Summary
holding the employee’s injuries did not arise out of employment when the employee for unknown reasons or for curiosity, while eating lunch, attempted to set off a single dynamite cap and accidentally detonated other dynamite caps
Summary of this case from Weaver v. DedmonOpinion
Filed 28 September, 1955.
1. Master and Servant 40c, 55d — Where there is sufficient circumstantial evidence in the record to sustain the finding of the Industrial Commission to the effect that claimant was injured in an explosion of a number of dynamite caps resulting when he idly or out of curiosity attempted to set off a single dynamite cap during his lunch hour, and that therefore the injuries did not arise out of his employment, the Superior Court is without power to reverse.
2. Master and Servant 50 — The burden rests upon claimant in a proceeding under the Workmen's Compensation Act to show that his injuries arose out of his employment.
APPEAL by defendants from Parker (Joseph W.), J., June Term 1955, ONSLOW. Reversed.
Hughes Abbott for plaintiff appellee.
Barden, Stith McCotter for defendant appellants.
WINBORNE and HIGGINS, JJ., took no part in the consideration or decision of this case.

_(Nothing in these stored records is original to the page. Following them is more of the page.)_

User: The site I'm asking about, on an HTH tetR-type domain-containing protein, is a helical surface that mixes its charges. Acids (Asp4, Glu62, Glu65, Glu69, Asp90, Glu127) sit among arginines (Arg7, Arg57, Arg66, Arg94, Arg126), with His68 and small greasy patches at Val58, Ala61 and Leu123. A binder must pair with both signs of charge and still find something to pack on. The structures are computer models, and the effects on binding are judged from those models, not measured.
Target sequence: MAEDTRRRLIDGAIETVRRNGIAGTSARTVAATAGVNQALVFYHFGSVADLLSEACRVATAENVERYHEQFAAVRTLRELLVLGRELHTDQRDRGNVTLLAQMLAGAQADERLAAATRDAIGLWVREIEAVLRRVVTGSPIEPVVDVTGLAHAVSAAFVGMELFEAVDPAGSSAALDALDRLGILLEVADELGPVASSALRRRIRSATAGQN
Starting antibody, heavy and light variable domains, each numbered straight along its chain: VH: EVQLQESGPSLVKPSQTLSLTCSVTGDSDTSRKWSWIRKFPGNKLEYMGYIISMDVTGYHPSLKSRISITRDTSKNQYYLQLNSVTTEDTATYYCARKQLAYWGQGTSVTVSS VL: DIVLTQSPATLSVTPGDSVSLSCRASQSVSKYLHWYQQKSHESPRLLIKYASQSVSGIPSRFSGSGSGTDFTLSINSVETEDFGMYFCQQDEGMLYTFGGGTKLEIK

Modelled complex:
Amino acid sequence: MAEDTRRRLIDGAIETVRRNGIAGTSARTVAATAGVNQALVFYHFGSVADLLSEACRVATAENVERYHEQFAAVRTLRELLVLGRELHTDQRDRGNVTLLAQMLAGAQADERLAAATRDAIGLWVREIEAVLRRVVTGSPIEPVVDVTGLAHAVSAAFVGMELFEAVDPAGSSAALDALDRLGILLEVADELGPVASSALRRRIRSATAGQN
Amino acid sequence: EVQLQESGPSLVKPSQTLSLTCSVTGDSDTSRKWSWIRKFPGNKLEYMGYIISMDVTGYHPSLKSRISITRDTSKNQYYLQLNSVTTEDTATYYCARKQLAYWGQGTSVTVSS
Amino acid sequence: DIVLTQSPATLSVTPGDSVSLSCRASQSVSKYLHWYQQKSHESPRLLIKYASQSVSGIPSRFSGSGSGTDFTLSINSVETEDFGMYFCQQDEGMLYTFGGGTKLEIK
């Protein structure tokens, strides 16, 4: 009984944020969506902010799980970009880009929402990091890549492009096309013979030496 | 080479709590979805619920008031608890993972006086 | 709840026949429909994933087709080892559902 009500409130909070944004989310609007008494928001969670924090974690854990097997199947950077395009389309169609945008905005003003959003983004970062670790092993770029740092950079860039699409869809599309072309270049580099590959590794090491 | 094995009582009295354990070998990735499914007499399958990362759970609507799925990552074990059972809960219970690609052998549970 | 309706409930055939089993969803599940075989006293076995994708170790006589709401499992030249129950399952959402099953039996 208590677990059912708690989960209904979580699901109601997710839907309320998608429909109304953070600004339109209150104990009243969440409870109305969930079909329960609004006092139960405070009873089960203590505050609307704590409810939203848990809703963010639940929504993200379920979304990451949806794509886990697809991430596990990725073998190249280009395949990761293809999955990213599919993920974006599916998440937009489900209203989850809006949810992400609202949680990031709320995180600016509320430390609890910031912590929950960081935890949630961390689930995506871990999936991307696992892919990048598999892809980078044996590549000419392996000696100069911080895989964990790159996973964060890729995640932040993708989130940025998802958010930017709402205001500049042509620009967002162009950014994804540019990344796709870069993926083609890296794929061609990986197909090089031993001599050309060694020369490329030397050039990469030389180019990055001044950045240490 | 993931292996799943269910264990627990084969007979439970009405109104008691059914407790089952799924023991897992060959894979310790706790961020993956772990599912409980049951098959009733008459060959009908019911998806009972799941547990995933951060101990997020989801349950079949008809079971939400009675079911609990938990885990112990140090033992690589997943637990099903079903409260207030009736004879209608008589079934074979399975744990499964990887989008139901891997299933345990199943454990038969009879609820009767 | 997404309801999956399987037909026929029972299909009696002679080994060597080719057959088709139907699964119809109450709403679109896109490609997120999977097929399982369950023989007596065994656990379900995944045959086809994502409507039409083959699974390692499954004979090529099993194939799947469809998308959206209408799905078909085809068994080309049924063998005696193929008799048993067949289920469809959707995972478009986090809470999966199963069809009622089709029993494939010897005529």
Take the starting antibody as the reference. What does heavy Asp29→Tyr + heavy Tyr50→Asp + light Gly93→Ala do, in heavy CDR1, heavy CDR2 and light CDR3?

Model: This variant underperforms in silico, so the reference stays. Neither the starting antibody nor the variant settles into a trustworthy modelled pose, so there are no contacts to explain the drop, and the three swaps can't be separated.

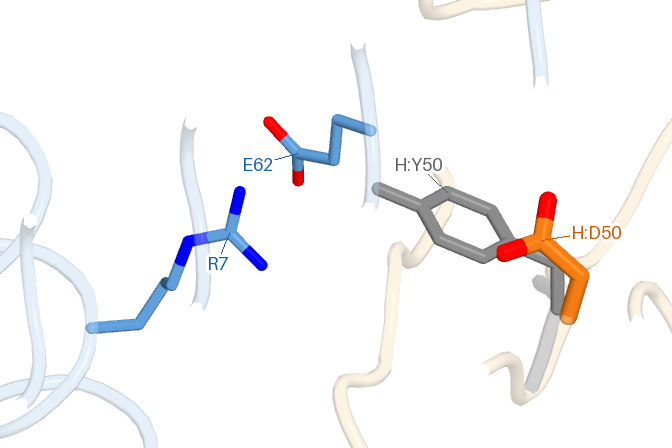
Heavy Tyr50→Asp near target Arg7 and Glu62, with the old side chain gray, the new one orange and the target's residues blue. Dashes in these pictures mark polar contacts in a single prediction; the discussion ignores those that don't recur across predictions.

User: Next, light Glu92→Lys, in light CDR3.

Proceeding before Industrial Commission for compensation for personal injuries received by plaintiff employee.
Plaintiff was injured when 300 dynamite caps exploded. He was then alone in the "doghouse" for the purpose of eating his lunch. The Commission found the facts which included the following: "8. That in the absence of the other employees as above set out, the plaintiff . . . out of curiosity or for reasons unknown, wired the blasting machine . . . and in his attempt to set off a single dynamite cap ignorantly and accidentally detonated the 300 dynamite caps beside the doghouse resulting in a terrific explosion and in the injuries which he sustained," and concluded "that the injury (suffered by plaintiff) did not arise out of the employment."
Upon such finding and conclusion the Commission denied the claim. On appeal the court below reversed and defendants appealed.
We are constrained to concur in the conclusion of the full Commission that there is sufficient circumstantial evidence in the record to sustain the finding of fact No. 8 made by the Commission and its conclusion based thereon. Since the testimony contains evidence sufficient to support the finding made by the full Commission, the court below was without authority to reverse.
Furthermore, the burden rested upon the claimant to show that his injuries arose out of his employment, and there is implicit in the positive findings and conclusions of the Commission the further finding that the plaintiff had failed to carry the burden placed on him by law. Hence, the judgment entered in the court below must be
Reversed.
WINBORNE and HIGGINS, JJ., took no part in the consideration or decision of this case.